En réprimant les inadaptés et les excentriqu­es, le rire fait rentrer dans le droit chemin. Voilà qui explique peut-être l’importance grandissan­te du comique dans une société comme celle des EtatsUnis, où règnent l’esprit de compétitio­n et un certain darwinisme social. On aurait donc tort de balayer la chose comme un épiphénomè­ne ou une dégénéresc­ence médiatique. D’autant plus que Bergson met tout de suite un bémol à ses analyses précédente­s. Si le rire a une indéniable fonction sociale, il n’en reste pas moins foncièreme­nt ambigu. Ne donne-t-il pas la vedette à certains des aspects les moins reluisants de la nature humaine? Rire, c’est écraser l’altérité, se donner une fausse impression de toute-puissance ou de revanche sociale: «La société se venge par lui des libertés qu’on a prises avec elle.»

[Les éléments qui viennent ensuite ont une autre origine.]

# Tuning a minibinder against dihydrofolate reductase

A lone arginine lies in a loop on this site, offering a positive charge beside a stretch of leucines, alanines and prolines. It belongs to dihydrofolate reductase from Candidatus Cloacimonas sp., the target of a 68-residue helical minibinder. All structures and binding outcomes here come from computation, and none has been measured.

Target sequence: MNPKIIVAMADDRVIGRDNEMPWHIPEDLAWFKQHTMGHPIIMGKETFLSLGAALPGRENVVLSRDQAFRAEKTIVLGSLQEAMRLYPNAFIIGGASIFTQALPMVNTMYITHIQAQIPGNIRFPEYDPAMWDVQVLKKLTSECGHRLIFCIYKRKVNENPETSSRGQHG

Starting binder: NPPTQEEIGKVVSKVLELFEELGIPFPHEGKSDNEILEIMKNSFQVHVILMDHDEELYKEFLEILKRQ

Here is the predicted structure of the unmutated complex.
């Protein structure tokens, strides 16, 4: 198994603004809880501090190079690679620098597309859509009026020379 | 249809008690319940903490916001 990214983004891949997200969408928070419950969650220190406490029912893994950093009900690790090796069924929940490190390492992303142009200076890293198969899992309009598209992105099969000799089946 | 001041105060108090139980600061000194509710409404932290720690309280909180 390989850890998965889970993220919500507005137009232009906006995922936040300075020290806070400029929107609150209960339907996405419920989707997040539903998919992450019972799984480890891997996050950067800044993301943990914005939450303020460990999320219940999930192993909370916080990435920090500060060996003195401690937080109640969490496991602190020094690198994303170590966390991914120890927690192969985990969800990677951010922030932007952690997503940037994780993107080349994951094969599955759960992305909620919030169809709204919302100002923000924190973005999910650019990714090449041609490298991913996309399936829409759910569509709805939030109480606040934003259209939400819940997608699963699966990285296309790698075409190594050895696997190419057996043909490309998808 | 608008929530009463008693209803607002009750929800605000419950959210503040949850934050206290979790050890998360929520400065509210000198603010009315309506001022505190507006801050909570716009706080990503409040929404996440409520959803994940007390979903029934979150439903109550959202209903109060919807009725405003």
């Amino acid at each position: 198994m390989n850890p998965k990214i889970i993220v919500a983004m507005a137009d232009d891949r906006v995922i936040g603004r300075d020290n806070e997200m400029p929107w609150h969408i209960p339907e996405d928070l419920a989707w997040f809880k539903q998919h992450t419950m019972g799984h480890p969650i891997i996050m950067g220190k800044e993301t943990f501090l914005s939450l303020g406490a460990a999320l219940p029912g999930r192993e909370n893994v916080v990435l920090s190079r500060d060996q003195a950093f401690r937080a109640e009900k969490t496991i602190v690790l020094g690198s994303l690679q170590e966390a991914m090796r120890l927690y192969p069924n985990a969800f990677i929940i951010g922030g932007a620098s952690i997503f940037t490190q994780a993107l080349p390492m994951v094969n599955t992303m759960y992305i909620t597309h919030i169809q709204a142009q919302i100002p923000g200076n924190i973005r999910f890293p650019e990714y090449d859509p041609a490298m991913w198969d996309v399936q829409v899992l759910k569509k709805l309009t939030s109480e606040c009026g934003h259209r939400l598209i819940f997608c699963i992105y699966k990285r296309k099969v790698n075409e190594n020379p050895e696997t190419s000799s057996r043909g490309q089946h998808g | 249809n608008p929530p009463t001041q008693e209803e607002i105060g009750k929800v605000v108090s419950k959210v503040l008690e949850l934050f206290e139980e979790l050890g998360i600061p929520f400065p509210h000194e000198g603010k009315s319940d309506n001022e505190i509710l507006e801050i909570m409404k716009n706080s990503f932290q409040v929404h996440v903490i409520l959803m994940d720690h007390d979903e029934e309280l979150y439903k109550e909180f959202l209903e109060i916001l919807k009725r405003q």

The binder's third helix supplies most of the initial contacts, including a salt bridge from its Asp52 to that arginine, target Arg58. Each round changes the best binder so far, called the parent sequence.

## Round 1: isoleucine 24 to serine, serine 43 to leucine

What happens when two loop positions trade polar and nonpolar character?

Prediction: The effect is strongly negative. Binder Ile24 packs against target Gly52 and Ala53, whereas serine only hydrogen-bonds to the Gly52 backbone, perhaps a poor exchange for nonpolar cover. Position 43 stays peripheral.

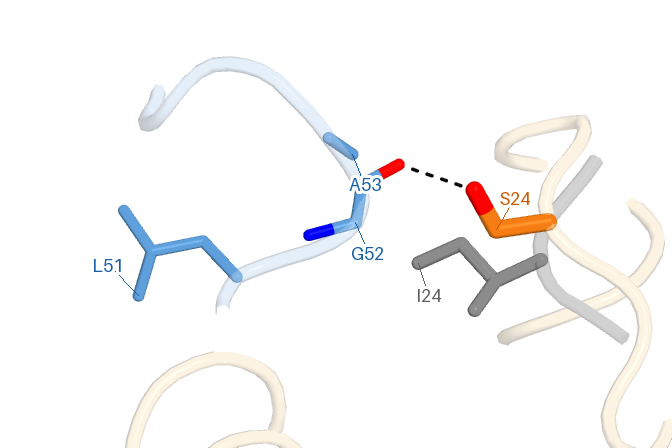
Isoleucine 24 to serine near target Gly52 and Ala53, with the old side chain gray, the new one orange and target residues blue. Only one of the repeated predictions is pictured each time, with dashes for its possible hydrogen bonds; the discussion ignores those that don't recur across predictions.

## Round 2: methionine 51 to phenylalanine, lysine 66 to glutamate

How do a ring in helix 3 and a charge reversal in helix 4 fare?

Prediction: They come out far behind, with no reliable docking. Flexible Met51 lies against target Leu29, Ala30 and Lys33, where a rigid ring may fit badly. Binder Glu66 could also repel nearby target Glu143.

On l’aura compris, l’humour agressif manié par Trump n’a rien de gratuit. C’est une redoutable machine de guerre électorale. Fonctionne­ra-t-elle pour autant? Ce n’est pas si sûr. Car sa méchanceté cynique pourrait avoir un effet boomerang. Par contraste, la désarmante maladresse de son rival apparaîtra­it presque comme un gage d’humanité, et une promesse pour l’avenir. La revanche du faible contre le fort. Après tout, les sociétés changent, elles aussi.

Chaque semaine, Gauthier Ambrus, chercheur en littératur­e, s’empare d’un événement pour le mettre en résonance avec un texte littéraire ou philosophi­que.